Monitor LLM inputs and outputs in real time. Detect and redact sensitive data (PII, credentials) before it reaches the model.
They rely on pattern matching to catch secrets after they've been typed or injected into the prompt. If the pattern isn't recognized or the secret is obfuscated, it slips through. They also don't help with outbound API authentication - when the agent needs to call Stripe or AWS, guardrails can't authenticate for it.
Doesn't try to recognize secrets in text - removes them from the equation entirely. The secret is never in the prompt, never in the conversation. It's architecturally impossible for the agent to leak what it never had.

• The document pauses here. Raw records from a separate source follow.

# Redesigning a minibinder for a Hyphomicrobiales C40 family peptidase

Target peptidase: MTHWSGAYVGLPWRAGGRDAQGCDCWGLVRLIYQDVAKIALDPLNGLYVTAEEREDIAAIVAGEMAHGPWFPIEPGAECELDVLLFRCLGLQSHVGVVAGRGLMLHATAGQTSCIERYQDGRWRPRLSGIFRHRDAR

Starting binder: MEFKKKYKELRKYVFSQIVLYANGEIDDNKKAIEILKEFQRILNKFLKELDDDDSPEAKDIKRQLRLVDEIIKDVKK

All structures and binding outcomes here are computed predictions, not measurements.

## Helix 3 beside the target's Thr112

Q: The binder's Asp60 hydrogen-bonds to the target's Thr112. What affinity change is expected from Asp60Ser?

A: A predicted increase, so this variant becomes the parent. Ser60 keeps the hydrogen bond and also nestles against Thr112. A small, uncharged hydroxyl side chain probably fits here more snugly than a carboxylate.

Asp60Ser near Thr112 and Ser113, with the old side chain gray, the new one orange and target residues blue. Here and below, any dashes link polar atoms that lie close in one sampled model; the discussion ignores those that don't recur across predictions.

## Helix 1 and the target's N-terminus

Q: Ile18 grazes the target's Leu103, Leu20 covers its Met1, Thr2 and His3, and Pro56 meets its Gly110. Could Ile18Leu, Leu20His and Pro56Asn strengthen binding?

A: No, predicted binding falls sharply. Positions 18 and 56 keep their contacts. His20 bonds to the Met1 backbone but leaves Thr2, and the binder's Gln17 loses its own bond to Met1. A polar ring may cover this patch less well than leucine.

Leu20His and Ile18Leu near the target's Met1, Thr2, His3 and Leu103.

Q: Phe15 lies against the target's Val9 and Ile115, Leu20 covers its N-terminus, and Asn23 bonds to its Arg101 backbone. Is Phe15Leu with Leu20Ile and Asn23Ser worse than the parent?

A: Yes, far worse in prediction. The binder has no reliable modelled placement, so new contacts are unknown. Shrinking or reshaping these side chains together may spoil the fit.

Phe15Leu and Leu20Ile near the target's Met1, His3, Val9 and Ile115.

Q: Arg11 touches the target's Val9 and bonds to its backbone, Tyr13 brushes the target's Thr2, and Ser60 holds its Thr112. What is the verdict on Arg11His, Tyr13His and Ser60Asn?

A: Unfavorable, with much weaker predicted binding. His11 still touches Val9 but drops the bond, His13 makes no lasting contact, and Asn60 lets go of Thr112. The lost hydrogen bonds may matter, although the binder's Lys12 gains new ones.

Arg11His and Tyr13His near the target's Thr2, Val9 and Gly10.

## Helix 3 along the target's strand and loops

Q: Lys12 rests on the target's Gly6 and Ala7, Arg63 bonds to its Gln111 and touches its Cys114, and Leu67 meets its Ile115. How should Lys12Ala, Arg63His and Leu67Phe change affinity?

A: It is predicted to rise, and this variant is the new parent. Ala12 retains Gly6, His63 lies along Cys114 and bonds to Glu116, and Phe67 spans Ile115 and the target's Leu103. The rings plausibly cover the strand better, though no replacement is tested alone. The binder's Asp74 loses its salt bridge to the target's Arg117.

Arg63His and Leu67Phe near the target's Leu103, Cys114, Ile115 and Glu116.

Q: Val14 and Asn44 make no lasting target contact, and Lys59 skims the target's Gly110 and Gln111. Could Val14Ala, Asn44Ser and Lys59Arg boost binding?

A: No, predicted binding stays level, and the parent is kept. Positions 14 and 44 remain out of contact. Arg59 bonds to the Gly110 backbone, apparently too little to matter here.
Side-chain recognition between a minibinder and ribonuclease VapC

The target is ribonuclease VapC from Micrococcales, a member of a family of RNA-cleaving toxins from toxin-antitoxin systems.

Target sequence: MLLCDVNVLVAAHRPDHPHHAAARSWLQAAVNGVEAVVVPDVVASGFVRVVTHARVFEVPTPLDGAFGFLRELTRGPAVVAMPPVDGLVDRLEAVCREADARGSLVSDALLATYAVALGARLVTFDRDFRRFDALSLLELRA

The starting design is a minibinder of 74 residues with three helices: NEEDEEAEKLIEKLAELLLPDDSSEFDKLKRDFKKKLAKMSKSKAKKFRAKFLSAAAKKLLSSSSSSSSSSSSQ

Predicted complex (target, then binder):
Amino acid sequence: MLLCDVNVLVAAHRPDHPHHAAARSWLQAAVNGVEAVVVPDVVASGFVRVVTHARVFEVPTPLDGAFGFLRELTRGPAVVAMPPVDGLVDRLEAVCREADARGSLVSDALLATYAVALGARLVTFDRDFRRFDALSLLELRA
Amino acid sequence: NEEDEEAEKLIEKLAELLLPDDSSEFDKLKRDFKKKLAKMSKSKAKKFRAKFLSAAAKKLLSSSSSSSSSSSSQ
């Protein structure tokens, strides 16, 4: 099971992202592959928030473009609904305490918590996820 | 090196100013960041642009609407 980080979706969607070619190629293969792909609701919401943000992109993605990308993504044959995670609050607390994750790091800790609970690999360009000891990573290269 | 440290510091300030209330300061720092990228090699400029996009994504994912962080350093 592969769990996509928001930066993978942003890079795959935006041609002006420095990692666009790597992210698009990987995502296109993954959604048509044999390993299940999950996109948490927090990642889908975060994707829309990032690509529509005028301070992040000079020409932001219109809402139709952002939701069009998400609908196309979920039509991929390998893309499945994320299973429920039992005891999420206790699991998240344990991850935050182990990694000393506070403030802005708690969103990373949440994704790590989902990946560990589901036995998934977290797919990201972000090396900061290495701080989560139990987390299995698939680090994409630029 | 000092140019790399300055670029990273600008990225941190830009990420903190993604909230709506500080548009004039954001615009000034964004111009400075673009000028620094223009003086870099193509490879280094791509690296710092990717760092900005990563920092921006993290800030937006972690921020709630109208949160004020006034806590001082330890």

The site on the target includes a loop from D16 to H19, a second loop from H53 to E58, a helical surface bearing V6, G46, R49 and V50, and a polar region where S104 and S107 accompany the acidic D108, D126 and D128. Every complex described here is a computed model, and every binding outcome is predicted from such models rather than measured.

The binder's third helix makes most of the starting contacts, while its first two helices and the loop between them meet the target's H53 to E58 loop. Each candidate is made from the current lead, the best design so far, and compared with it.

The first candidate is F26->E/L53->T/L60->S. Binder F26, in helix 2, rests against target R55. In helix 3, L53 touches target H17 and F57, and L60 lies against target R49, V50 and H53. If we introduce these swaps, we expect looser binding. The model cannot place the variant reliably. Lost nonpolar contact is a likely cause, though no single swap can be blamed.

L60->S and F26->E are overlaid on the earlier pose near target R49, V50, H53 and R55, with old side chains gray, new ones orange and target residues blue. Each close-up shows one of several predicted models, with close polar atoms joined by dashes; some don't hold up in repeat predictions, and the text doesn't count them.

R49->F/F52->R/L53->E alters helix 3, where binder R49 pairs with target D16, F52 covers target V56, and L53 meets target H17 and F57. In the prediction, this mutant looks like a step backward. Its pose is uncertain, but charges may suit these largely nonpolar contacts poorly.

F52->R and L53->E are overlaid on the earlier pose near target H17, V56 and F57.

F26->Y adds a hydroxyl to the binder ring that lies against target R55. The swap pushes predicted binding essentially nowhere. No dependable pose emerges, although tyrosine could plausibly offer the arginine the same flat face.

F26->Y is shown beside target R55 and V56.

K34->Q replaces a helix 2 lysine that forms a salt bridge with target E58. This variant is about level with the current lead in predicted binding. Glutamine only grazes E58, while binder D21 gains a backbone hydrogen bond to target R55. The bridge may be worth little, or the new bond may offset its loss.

| Guardrails | Heimdall | |
|---|---|---|
| How it protects | ⚠ Filters text (pattern matching) | ✓ Removes secrets entirely |
| Can be bypassed | ✗ Yes - encoding, obfuscation | ✓ No - secret isn't there |
| Handles outbound API auth | ✗ No | ✓ Yes |
| False positives/negatives | ✗ Common | ✓ N/A - architectural prevention |
| Adds latency to LLM calls | ✗ Yes | ✓ No - network layer only |
Replace static API keys with workload identity and dynamic credential injection. Intercept HTTPS requests and inject short-lived tokens based on verified identity.
Aembit is the closest to what we do - solid approach. But they're built for enterprise workload IAM across all non-human identities (CI/CD, microservices, cloud workloads). AI agents are one use case among many. This means complex setup, enterprise sales cycles, and architecture designed for platform teams managing hundreds of identities.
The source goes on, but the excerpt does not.